If the freedom of speech is taken away then dumb and silent we may be led, like sheep to the slaughter.

- George Washington

Tuesday 1 June 2010

Google Maps - it had to happen

From the storytellers at The Sun:

A WOMAN is suing Google after claiming its maps application gave her directions to a motorway where she was run over.

Lauren Rosenberg is seeking more than £70,000 in damages from the internet search engine claiming they were directly at fault for the accident.

Mrs Rosenberg used Google maps in January last year to get directions by foot to a pal's house.

The application told her to walk for half a mile along "Deer Valley Drive" — which turned out to be a section of the Utah State Route 224 — a motorway with no pavements.

So the route took her to a road that was clearly not a pedestrian route - and she walked along it, because Google told her to?

The case claims that Mrs Rosenberg wasn't warned about this by Google — making them responsible.

Ah, the old excuse. I have no responsibility for anything I do, so if someone doesn't warn me specifically not to do something and I get hurt, it's their fault. It's the logic of the spoilt and not very intelligent child.

Google say the directions came with a warning for pedestrians — but Mrs Rosenberg claimed her Blackberry screen was too small to display the caution.

Ah, I see. It's BlackBerry's fault for having a small screen, so that Mrs Rosenberg didn't see the warning NOT TO WALK ON FUCKING MOTORWAYS. I hope she sues them too. For a million dollars. No, make that ten million. Corporate America must learn that they can't just play with people's lives like this.

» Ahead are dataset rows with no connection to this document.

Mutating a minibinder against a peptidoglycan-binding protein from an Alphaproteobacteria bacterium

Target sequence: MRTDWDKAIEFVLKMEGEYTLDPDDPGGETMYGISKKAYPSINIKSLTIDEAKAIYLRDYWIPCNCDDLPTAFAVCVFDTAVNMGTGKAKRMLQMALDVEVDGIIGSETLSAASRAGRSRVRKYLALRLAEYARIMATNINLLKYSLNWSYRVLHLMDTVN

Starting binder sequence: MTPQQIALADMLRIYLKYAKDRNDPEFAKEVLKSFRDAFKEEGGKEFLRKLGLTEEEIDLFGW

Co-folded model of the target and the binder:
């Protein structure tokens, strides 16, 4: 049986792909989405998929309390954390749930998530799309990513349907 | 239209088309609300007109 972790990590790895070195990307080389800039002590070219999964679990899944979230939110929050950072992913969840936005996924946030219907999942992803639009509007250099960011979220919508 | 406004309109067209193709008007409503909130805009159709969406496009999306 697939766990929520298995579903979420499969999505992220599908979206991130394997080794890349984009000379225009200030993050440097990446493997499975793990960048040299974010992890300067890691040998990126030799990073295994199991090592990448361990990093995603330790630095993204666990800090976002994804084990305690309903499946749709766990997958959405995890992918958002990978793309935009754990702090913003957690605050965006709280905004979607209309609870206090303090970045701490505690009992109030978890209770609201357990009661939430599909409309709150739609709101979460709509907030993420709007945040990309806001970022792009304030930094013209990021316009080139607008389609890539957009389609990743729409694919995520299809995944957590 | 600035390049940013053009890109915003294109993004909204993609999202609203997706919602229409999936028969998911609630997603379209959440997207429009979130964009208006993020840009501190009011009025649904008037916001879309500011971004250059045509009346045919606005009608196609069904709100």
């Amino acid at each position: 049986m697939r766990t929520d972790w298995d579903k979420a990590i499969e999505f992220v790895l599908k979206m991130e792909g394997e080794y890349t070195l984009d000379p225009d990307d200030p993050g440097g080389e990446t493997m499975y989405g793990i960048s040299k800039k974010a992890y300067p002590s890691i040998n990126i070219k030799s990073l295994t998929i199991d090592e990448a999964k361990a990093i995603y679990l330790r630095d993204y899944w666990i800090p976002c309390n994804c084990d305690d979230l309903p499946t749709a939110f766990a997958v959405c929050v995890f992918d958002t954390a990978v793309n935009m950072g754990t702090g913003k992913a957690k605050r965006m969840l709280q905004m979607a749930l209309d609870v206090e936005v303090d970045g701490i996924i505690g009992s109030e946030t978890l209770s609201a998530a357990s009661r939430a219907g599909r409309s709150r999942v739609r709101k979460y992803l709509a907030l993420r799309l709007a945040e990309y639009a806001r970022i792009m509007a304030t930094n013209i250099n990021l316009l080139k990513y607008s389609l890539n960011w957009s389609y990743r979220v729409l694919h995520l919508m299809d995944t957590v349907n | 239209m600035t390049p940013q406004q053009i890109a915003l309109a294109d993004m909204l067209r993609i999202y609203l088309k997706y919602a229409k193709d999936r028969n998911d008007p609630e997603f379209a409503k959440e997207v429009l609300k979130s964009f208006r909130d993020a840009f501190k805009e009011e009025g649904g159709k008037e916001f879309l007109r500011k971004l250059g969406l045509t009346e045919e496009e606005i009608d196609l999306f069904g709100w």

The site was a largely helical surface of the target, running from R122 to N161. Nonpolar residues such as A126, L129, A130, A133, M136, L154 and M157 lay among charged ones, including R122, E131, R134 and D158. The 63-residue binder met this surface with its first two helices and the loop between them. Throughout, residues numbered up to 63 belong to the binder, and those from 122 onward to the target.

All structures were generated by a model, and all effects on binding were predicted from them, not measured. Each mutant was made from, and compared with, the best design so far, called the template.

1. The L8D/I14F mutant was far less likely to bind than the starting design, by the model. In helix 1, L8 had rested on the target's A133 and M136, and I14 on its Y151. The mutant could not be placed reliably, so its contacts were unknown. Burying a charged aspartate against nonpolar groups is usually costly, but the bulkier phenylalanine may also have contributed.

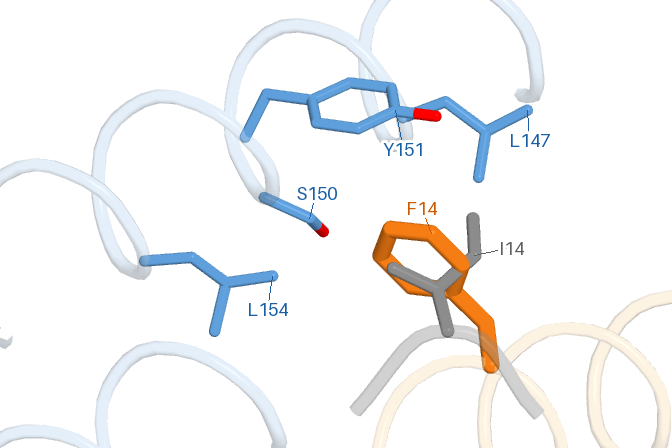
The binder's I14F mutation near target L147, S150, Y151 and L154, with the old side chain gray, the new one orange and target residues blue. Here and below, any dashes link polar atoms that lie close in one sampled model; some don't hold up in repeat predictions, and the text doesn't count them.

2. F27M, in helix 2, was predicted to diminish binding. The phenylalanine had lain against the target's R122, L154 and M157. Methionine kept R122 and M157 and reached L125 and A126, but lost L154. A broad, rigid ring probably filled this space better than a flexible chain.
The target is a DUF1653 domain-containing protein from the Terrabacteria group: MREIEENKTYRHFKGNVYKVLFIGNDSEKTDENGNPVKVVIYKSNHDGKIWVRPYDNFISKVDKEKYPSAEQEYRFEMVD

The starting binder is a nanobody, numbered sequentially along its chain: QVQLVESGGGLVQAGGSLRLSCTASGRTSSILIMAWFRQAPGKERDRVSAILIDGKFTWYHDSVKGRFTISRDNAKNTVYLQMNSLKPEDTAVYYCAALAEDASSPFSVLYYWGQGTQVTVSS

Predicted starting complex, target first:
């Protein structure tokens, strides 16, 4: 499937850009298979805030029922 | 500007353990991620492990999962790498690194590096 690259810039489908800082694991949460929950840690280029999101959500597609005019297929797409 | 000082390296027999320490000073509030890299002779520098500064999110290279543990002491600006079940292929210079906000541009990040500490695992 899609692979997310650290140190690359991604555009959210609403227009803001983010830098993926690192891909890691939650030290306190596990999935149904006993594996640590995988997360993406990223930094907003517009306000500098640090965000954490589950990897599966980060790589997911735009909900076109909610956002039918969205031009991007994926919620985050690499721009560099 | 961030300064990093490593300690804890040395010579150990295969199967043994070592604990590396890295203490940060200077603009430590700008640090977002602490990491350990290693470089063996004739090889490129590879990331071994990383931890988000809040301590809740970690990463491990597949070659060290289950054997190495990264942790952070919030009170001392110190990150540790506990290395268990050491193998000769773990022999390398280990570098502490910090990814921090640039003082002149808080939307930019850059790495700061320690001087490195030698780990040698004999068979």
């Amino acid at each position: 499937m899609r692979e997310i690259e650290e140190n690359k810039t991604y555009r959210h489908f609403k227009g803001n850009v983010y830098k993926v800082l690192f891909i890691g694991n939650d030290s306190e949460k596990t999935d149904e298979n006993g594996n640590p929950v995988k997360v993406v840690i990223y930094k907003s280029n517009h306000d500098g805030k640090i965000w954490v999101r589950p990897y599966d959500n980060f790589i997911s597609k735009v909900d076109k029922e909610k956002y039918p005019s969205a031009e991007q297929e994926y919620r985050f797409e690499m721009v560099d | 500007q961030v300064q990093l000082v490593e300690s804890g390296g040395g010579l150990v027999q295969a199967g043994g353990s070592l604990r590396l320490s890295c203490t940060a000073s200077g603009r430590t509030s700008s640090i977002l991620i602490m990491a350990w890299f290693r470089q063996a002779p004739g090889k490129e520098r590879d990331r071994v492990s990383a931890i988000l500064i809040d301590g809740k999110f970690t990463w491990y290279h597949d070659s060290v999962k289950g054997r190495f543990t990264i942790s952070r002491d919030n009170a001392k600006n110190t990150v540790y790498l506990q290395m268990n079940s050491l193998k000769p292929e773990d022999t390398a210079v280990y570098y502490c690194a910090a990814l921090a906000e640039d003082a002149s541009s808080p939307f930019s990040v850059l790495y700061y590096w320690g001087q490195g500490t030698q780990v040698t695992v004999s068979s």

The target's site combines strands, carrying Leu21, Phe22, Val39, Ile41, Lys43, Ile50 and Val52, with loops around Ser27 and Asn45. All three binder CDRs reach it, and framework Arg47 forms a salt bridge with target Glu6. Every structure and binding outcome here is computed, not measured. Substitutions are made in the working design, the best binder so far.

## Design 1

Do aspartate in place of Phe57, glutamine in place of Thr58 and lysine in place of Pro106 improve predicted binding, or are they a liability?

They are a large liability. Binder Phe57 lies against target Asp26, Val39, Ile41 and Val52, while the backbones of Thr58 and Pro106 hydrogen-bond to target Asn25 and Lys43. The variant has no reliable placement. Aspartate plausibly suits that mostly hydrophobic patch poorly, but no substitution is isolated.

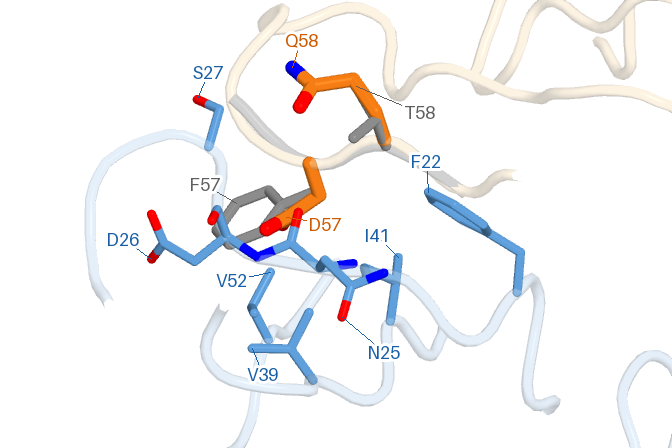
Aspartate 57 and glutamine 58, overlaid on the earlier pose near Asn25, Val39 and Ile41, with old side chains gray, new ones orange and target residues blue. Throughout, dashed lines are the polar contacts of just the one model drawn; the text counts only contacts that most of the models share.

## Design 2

Actually, I hope the driver of the car that hit her counter-sues for reckless endangerment, or whatever they call it over there.

One of them will win, surely. My money, sadly, is on Mrs Rosenberg.

4 comments:

  1. Or where there's no blame blame will be invented.

    ReplyDelete
  2. That's exactly it. Whereas the law used to take account of common sense, and even had the concept of "author of one's own misfortune", that has now gone in favour of a blame-chasing exercise, with commercial operations the usual victims. After all, they can afford it, can't they? It's now rare, in politics or 'real life', to hear anyone admit blame for anything.

    ReplyDelete
  3. It's so unfortunate that people like this women are allowed to breed and there are so many individuals like her out in this world.

    ReplyDelete
  4. I don't think people were born this way. They develop from self-centred babies into larger self-centred babies - in other words, an important part of the maturation process is missed out. In the UK, I am sure it is a consequence of the 'State will always look after you' ethos. It works with dogs, after all - if you keep feeding a dog, he stays infantilised and tame. Perhaps in the US it is the culture of high self-esteem, the idea that we are all special and that everything should be arranged to our own personal satisfaction. (I'm not saying all Americans are afflicted with this, but it's a phenomenon that originated there, I'm sure.) It's almost a form of solipsism: the idea that you are the only one that matters ("Because You're Worth It"), if anything goes wrong to disturb your perfect world it must be someone else's malice or negligence, and never your own shortcomings, of which there are none.

    It's already here, though. No need to wait.